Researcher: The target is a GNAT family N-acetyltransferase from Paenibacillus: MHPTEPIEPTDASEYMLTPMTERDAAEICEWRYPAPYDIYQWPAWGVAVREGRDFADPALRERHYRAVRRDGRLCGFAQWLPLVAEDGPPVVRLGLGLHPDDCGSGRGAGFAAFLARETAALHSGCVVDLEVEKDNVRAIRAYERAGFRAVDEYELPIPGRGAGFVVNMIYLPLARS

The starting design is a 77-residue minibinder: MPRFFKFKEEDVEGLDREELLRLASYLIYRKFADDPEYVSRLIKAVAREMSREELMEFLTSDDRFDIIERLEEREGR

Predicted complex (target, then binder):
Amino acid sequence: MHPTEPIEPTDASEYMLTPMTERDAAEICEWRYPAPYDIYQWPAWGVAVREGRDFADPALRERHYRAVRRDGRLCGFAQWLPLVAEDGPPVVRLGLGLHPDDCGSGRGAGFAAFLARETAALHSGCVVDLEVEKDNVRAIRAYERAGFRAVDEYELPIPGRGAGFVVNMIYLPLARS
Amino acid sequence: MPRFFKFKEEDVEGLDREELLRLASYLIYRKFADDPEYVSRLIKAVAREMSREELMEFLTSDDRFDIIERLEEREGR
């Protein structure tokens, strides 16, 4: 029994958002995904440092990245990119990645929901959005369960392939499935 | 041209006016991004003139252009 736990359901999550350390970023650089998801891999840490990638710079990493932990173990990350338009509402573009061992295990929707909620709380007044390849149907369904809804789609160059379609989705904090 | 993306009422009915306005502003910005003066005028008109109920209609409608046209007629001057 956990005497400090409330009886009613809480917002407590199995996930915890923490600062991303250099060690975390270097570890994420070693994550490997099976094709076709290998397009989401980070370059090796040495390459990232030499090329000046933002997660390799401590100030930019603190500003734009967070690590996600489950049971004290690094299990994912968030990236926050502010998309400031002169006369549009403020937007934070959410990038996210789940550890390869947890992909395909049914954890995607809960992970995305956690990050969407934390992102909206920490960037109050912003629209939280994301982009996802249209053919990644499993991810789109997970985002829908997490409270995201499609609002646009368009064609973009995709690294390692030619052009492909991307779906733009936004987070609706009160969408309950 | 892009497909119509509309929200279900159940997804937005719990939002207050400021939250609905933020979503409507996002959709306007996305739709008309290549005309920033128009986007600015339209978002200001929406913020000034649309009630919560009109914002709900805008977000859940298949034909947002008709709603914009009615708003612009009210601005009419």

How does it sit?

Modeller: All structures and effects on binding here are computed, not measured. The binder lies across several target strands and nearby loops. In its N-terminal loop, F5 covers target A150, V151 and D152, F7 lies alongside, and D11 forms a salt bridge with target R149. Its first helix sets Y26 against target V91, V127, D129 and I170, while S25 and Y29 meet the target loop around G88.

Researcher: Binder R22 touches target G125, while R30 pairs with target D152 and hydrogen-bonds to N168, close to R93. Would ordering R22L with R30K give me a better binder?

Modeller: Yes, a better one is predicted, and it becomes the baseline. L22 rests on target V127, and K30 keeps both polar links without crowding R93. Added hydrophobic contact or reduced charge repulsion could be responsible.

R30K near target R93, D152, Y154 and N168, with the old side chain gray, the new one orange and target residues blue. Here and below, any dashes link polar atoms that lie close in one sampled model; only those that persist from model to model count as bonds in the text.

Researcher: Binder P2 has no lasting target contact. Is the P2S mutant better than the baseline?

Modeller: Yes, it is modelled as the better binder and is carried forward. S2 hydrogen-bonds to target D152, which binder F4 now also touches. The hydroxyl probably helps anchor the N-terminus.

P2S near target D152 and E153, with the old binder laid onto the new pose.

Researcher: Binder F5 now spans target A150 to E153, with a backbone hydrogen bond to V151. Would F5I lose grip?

^^^^^^^^

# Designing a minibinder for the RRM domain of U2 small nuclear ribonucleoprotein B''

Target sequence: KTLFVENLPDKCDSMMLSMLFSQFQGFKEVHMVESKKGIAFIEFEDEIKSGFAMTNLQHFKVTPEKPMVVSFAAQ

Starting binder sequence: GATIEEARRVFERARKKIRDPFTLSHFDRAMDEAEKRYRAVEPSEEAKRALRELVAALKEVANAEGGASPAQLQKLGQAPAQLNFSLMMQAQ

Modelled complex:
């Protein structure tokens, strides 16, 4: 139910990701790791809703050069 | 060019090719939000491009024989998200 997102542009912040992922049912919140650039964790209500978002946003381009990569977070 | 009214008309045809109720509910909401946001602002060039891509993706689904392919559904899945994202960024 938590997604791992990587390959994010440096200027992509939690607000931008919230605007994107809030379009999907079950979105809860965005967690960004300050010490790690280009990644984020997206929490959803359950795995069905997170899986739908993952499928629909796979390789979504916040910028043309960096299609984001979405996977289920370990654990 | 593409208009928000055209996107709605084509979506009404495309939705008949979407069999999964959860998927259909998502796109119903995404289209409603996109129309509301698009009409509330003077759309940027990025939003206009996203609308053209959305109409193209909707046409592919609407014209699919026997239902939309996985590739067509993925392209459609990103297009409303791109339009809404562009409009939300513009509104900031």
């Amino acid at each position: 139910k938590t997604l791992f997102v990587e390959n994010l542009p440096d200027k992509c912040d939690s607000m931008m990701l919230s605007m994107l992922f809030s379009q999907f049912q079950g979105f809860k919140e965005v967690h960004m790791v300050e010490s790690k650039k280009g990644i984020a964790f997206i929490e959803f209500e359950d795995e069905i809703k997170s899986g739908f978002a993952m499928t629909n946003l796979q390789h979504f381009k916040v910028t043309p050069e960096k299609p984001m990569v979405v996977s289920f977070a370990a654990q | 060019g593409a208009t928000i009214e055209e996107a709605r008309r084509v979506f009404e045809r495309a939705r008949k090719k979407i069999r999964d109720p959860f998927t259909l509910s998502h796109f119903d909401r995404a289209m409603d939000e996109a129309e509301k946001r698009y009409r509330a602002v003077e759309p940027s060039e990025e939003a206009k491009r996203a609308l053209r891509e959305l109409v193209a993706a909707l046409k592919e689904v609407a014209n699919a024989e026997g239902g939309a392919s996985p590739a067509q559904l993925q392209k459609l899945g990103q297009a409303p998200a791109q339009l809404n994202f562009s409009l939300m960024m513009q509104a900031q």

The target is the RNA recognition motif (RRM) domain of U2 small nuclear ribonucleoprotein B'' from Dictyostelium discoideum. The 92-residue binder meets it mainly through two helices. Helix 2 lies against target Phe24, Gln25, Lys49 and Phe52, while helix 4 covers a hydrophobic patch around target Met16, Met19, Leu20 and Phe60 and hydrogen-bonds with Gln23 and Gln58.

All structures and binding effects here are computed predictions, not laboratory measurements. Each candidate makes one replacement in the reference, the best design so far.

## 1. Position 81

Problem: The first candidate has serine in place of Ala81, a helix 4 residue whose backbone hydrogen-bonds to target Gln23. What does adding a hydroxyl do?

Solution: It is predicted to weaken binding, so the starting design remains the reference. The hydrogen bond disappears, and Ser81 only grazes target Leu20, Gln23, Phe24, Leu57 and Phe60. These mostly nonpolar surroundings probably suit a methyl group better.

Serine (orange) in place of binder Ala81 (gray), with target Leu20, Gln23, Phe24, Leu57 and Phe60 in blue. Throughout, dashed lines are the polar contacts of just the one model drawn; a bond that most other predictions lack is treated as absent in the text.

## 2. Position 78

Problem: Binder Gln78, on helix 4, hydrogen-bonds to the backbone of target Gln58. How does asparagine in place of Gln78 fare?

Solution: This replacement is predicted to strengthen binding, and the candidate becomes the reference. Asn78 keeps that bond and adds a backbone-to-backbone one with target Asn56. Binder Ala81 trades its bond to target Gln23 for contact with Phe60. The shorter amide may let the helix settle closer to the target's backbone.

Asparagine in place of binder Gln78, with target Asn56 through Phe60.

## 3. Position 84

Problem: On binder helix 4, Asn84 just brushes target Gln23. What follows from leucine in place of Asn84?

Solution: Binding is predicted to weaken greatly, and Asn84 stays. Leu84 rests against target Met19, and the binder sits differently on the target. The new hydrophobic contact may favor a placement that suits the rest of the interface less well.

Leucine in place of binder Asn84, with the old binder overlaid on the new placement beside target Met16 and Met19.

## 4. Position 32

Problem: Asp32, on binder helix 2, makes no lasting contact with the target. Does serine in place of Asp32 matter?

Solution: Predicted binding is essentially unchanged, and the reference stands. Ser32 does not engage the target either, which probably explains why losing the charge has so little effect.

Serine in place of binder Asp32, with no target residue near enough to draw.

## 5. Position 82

^^^^^^^^

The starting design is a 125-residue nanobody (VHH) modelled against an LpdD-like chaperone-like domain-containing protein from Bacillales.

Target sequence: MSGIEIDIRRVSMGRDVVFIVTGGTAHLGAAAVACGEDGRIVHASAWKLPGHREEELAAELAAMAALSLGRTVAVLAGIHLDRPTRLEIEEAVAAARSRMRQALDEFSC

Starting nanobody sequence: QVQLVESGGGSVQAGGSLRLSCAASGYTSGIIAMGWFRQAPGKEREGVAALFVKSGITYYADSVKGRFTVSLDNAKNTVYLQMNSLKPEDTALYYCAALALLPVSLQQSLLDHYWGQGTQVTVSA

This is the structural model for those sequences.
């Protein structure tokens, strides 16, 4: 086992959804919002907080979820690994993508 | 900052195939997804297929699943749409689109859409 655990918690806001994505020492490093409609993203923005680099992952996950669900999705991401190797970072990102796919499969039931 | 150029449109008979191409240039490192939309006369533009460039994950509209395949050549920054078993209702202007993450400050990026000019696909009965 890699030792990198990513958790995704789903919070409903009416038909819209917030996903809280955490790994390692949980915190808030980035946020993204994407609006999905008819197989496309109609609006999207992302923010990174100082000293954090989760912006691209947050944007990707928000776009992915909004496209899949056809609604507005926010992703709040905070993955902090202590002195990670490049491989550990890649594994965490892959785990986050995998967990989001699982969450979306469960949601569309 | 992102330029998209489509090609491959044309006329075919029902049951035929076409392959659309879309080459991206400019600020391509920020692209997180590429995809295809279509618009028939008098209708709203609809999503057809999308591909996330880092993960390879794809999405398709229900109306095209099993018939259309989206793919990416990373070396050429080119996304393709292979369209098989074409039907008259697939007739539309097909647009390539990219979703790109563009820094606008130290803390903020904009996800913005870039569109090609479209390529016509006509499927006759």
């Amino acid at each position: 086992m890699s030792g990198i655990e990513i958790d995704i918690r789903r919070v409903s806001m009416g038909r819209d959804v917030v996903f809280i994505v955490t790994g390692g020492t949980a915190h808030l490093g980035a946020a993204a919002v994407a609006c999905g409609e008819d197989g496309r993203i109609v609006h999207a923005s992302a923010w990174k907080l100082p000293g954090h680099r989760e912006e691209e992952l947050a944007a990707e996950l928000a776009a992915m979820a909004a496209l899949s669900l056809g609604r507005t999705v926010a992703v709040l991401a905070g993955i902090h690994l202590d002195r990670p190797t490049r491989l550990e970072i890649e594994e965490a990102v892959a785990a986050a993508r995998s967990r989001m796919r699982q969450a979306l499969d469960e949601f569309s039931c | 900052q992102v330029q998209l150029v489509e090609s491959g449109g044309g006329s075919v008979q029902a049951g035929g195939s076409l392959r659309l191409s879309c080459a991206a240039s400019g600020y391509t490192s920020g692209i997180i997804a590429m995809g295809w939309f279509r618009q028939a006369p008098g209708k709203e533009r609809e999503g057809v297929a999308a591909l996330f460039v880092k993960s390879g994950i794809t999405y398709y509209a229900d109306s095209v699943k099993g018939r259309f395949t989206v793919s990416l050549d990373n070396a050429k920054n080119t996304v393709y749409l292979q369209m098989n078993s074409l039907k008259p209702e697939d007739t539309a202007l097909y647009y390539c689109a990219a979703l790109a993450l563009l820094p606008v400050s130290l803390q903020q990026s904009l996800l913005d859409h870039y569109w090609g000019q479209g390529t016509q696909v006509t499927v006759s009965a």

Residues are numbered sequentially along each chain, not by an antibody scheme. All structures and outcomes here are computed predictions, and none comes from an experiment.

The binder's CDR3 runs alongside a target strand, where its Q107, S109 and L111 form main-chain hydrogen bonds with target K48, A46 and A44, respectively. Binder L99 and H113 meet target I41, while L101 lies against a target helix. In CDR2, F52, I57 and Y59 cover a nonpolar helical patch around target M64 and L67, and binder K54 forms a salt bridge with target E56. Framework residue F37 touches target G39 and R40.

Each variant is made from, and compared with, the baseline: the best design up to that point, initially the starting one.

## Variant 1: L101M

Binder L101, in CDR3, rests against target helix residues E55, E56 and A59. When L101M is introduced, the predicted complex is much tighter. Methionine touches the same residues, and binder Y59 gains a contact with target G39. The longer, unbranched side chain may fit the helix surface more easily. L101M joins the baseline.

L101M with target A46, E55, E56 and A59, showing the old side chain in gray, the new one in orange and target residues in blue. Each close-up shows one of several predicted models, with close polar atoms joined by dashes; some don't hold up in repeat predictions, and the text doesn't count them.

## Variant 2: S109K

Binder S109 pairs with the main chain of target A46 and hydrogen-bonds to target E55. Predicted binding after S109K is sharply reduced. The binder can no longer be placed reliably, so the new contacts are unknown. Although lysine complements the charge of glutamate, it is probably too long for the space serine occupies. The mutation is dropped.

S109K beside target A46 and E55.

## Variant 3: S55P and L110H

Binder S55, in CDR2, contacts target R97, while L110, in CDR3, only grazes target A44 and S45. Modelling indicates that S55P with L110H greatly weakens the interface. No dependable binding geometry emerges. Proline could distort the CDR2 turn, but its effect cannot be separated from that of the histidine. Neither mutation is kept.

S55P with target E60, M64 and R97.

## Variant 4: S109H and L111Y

^^^^^^^^

Look through the records and copy down every line that holds "just".

Serine (orange) in place of binder Ala81 (gray), with target Leu20, Gln23, Phe24, Leu57 and Phe60 in blue. Throughout, dashed lines are the polar contacts of just the one model drawn; a bond that most other predictions lack is treated as absent in the text.
Problem: On binder helix 4, Asn84 just brushes target Gln23. What follows from leucine in place of Asn84?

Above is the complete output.